For any questions regarding the tutorials, please contact the Tutorial chair Dr Emir Demirović (email@example.com).
Explainable Constraint Solving - A Hands-On Tutorial
Explainable constraint solving is a sub-field of explainable AI (XAI) concerned with explaining constraint (optimization) problems. Although constraint models are explicit: they are written down in terms of individual constraints that need to be satisfied, the solution to such models can be non-trivial to understand.
Driven by the use-case of nurse scheduling, we will demonstrate the type of questions a user can have about (non)-solutions, as well as reviewing what kind of computational tools are available today to answer such questions. We will cover classical methods such as MUS/MCS extraction, and more recent advances in the field such as step-wise explanations, constraint relaxation methods and counterfactual solutions. We will demonstrate and give special attention to techniques that we have successfully (re)implemented on top of the CPMpy constraint solving library, and hence can be readily used today.
Check out Tias' code for this tutorial here!
Ignace Bleukx is a 2nd-year PhD student at KU Leuven and a key developer of the CPMpy library, which he presented in a tutorial at IJCAI'22. His PhD centers around explainable constraint solving with a special interest in explaining optimization problems.
Dimos Tsouros is a PostDoc at the DTAI KU Leuven lab. His expertise is in interactive constraint acquisition, earning an honorable mention in the Doctoral Dissertation Award of ACP in 2022. He has a strong interest in rich interactive techniques between users and solvers, focusing on a more human-aware approach to the solving process.
Prof. Tias Guns works at the intersection of constraint solving, machine learning and explainable AI. With his prestigious ERC Consolidator grant on 'Conversational Human-aware Technologies for Optimisation' he is pushing the boundaries of what can be done at the intersection of these fields.

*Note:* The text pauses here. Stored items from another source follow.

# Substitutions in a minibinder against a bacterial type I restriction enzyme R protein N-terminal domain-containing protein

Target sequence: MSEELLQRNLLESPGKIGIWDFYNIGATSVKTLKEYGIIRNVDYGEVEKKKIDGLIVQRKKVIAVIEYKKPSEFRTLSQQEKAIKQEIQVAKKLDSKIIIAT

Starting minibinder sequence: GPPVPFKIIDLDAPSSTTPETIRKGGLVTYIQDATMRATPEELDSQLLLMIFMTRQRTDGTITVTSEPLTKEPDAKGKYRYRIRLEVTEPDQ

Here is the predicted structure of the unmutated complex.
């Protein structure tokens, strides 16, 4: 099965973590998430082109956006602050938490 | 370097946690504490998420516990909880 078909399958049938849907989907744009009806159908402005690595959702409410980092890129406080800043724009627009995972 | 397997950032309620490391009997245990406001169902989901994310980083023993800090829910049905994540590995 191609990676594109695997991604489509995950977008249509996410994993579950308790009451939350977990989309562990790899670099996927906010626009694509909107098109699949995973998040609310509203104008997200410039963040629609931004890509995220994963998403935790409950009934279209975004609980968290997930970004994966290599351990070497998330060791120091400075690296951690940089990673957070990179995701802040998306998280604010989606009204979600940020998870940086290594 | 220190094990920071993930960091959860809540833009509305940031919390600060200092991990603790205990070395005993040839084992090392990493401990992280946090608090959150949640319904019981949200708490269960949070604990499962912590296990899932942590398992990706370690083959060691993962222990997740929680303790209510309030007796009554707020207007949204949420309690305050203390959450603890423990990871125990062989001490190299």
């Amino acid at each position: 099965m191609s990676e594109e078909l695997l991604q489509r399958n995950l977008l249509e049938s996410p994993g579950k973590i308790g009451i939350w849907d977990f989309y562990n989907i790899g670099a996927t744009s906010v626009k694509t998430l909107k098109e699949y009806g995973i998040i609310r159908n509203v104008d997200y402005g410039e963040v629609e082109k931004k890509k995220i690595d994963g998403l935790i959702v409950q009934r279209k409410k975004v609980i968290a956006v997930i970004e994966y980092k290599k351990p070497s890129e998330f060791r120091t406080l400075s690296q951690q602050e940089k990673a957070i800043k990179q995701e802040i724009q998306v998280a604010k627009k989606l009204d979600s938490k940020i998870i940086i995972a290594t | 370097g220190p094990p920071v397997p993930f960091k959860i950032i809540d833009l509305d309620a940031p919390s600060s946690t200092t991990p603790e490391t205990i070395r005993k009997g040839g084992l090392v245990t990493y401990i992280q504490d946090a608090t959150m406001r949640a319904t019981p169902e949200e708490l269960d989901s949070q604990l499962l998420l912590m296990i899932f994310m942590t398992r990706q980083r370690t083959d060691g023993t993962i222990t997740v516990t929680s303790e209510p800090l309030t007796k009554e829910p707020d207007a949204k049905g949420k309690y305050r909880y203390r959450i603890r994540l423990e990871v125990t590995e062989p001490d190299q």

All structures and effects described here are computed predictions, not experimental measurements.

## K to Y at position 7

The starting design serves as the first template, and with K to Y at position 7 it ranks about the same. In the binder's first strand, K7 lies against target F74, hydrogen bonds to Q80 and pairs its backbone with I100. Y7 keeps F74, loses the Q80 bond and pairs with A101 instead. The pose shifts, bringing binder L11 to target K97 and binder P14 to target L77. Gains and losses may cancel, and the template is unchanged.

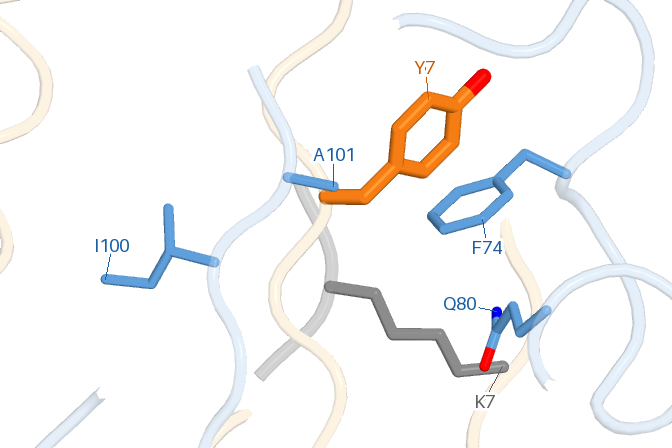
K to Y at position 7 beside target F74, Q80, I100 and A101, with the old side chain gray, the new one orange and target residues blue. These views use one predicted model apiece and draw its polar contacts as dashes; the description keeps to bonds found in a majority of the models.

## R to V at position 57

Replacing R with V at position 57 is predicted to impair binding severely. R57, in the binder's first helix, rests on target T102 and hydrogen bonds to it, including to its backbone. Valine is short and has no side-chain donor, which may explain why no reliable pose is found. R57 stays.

Machine Learning for Solvers
From its very beginning as a field, AI has had two primary pillars, namely, learning and reasoning. For a variety of reasons, until recently there has been little interaction between these two sub-fields of AI. Fortunately, in the last decade or so, many researchers have been attempting to bridge learning and reasoning, with the goal of solving problems that are otherwise too difficult or impossible to solve. In this tutorial, I will present a particular approach to leveraging learning in service of reasoning in the context of SAT/SMT solvers. I will provide historical context of the different ways in which learning has been used for reasoning, and then zero-in on the use of reinforcement learning in solvers. Time permitting, I will also touch upon research in the opposite direction, i.e., the use of solvers in service of learning.
Dr. Vijay Ganesh is an associate professor at the University of Waterloo and the Co-Director of the Waterloo Artificial Intelligence Institute. Prior to joining Waterloo in 2012, he was a research scientist at MIT (2007-2012) and completed his PhD in computer science from Stanford in 2007. Vijay's primary area of research is the theory and practice of SAT/SMT solvers aimed at AI, software engineering, security, mathematics, and physics. In this context he has led the development of many SAT/SMT solvers, most notably, STP, Z3 string, MapleSAT, and MathCheck. He has also proved several decidability and complexity results in the context of first-order theories. He has won over 30 awards, honors, and medals to-date for his research, including an ACM Impact Paper Award at ISSTA 2019, ACM Test of Time Award at CCS 2016, and a Ten-Year Most Influential Paper citation at DATE 2008.